PROBLEM DETAILS:
Scan the data for "replacements" and copy each matching line.

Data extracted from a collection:
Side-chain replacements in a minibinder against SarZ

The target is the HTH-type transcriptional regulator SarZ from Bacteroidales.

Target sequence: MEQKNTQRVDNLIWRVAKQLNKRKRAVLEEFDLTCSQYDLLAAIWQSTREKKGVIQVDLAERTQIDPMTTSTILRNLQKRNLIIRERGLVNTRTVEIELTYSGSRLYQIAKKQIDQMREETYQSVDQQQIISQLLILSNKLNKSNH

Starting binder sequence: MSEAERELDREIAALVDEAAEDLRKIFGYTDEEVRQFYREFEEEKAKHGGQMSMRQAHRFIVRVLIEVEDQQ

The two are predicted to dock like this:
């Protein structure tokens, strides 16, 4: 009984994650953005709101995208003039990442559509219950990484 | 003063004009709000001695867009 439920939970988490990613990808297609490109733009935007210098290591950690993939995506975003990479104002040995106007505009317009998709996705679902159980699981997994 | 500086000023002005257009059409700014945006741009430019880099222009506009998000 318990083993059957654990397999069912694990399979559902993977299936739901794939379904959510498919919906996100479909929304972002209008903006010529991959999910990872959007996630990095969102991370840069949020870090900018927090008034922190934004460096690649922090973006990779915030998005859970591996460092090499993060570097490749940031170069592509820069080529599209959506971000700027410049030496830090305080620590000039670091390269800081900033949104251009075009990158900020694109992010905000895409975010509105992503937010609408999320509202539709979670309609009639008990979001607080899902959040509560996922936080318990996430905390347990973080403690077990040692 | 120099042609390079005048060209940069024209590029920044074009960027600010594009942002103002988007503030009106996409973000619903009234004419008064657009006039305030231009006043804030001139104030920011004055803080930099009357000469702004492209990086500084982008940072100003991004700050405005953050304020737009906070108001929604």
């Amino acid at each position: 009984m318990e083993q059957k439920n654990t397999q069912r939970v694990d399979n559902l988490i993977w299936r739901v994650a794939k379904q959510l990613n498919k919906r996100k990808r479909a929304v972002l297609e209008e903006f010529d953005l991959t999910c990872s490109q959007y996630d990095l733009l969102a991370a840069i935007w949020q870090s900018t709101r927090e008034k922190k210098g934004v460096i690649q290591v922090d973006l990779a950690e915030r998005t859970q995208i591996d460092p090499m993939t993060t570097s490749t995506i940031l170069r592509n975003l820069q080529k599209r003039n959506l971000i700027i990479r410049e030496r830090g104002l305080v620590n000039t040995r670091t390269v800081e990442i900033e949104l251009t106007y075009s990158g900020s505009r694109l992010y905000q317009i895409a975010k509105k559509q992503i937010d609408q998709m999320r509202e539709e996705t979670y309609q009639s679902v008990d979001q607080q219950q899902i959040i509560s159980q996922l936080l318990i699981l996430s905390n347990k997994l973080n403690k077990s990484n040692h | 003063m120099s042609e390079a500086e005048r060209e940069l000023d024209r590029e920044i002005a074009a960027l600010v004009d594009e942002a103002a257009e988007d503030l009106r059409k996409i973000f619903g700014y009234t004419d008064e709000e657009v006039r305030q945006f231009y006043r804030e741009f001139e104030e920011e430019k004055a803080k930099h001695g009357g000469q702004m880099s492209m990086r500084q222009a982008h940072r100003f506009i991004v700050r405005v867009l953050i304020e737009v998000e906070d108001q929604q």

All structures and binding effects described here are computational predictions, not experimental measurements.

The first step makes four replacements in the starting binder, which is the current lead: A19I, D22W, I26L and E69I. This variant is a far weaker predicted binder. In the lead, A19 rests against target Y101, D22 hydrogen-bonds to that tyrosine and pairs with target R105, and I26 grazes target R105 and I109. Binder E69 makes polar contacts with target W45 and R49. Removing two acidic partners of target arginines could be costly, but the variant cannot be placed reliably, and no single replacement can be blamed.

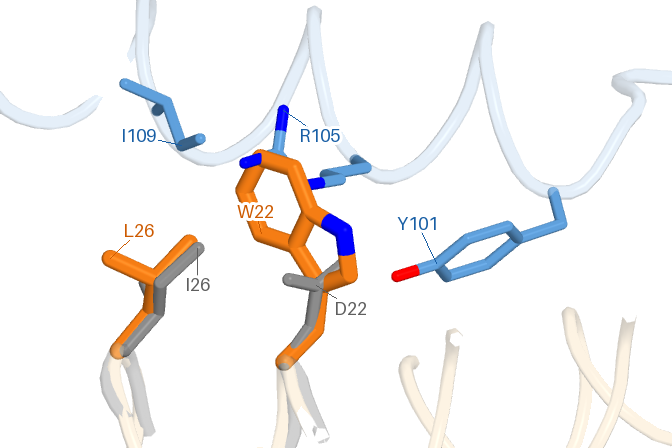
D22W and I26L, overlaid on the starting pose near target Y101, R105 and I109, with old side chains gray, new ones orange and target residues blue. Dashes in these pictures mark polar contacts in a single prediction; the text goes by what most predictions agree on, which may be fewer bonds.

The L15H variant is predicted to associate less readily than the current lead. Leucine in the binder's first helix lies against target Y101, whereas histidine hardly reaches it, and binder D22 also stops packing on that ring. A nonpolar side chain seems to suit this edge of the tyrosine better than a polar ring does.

RESPONSE AREA:
Side-chain replacements in a minibinder against SarZ
The first step makes four replacements in the starting binder, which is the current lead: A19I, D22W, I26L and E69I. This variant is a far weaker predicted binder. In the lead, A19 rests against target Y101, D22 hydrogen-bonds to that tyrosine and pairs with target R105, and I26 grazes target R105 and I109. Binder E69 makes polar contacts with target W45 and R49. Removing two acidic partners of target arginines could be costly, but the variant cannot be placed reliably, and no single replacement can be blamed.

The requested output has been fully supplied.